Posted on Tuesday 28 February 2006
On Monday, December 12, it was hard for a Californian to escape talk of the (at the time) impending execution of Stanley "Tookie" Williams. The story was so prevalent on people’s minds that it even entered the conversation at my office’s year-end party, despite the desire to maintain a festive mood. The next day, I got an e-mail reminding me that the due date for my GLAAD media award nomination scores was coming up, prompting me to purchase that copy of Capote in Kansas that I wanted to include in my evaluations. That turned out to be a moment of synchronicity where current events gave greater resonance to art.
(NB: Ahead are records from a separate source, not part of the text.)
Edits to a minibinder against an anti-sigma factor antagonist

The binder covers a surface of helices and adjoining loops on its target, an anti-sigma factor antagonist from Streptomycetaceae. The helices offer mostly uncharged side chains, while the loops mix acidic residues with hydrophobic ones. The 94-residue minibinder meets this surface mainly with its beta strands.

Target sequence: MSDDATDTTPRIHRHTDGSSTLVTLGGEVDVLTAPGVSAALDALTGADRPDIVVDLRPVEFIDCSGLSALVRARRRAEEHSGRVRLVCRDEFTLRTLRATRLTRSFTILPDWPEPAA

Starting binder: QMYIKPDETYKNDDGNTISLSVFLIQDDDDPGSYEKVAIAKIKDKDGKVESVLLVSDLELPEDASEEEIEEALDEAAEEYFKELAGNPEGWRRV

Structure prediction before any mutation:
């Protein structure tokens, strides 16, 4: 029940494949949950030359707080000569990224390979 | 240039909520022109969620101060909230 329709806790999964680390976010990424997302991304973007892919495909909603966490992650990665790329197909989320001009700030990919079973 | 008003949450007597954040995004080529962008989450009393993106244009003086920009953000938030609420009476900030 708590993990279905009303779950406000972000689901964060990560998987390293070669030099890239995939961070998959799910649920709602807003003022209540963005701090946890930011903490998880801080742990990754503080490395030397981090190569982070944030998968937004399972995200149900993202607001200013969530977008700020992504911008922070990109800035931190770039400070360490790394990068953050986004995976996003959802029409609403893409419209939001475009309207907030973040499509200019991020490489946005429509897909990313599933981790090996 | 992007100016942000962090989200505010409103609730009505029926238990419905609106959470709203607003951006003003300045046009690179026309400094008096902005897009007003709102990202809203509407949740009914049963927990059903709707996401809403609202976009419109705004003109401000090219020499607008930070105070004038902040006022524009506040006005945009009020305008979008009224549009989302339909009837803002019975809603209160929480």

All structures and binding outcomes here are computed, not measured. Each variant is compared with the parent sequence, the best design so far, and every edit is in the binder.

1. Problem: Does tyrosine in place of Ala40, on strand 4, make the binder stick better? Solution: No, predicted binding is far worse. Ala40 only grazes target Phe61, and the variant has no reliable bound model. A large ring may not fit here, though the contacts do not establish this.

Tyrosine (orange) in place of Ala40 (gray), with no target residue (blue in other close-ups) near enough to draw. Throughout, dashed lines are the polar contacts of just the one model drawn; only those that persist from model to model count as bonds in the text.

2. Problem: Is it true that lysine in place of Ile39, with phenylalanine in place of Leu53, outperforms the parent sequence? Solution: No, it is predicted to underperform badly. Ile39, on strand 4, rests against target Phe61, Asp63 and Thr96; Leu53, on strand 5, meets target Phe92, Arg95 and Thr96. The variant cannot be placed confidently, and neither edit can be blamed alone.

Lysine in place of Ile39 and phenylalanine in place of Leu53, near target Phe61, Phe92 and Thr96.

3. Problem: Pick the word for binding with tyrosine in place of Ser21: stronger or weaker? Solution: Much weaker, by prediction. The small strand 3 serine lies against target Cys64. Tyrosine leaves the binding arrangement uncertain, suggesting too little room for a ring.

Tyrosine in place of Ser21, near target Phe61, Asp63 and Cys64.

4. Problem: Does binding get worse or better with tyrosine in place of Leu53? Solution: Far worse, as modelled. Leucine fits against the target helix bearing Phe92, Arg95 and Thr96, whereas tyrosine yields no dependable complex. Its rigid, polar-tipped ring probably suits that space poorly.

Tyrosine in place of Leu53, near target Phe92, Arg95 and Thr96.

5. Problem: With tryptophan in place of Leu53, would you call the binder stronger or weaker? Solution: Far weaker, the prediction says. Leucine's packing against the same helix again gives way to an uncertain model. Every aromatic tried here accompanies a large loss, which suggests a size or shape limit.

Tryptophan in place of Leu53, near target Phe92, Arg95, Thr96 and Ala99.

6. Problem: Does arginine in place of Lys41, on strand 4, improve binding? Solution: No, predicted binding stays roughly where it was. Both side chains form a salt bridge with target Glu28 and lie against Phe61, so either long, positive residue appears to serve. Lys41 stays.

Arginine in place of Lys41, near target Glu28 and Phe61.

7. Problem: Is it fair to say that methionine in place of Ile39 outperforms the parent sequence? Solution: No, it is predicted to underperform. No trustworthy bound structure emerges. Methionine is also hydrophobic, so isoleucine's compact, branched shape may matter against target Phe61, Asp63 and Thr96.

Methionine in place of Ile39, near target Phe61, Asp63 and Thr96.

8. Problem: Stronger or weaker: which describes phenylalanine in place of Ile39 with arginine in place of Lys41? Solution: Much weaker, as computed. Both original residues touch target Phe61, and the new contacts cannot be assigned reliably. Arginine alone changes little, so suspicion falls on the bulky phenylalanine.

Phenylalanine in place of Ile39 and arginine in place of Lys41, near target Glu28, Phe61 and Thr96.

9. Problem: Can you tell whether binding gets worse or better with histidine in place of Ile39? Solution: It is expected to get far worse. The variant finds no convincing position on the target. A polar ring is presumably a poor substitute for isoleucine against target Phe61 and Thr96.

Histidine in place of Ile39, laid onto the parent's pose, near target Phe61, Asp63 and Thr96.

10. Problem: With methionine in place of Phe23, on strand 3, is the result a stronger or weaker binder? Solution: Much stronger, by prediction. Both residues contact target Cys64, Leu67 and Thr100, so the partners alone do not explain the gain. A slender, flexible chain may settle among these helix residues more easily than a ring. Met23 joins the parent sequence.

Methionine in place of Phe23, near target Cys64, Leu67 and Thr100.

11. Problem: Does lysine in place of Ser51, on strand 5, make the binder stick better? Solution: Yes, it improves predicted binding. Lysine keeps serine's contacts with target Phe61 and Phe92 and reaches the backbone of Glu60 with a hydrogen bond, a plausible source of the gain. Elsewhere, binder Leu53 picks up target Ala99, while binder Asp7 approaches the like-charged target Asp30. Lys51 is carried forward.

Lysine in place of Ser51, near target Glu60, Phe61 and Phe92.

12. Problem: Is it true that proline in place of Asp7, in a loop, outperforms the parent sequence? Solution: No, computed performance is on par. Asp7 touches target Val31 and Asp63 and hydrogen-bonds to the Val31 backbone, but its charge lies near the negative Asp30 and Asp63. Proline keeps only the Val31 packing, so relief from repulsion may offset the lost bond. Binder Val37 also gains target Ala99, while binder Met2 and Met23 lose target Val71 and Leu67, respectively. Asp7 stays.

I believe that, in considering the death penalty, there are two horrors to confront. One is the horror of the crime involved, the other horror is to face the idea of a killing being committed in your name. Capote in Kansas depicts Truman Capote researching his "non-fiction novel" In Cold Blood and shows Capote struggling to face those two horrors for the sake of his art.
When Capote first arrives in Kansas, his attitude is flippant and haughty; he seems proud at the disdain he holds for the residents of this small town. The advice of Harper Lee sets him straight as he realizes that he has to understand these Kansans if he is to write about the crime properly.
As his research progresses, we see him connect with the city’s residents and conversing with the ghostly Nancy Mae Clutter, one of the young victims. As he gets to know the victim, Capote also gets to know one of the killers, Perry Smith, finding a connection with the criminal due to similar childhood experiences. Capote in Kansas depicts the strenuous intellectual journey that he takes in researching In Cold Blood, one where he finds the humanity in all of his book’s players and finds himself drained for facing parts of human nature that civilized society works to avoid.
After In Cold Blood, Turman Capote didn’t finish any full length novels, an indicator — according to Capote in Kansas — of how incredibly drained the experience was. What he worked so hard to achieve, however, is a lasting tome that demonstrated Capote’s painful realization of the fallible humanity in all of In Cold Blood’s subjects.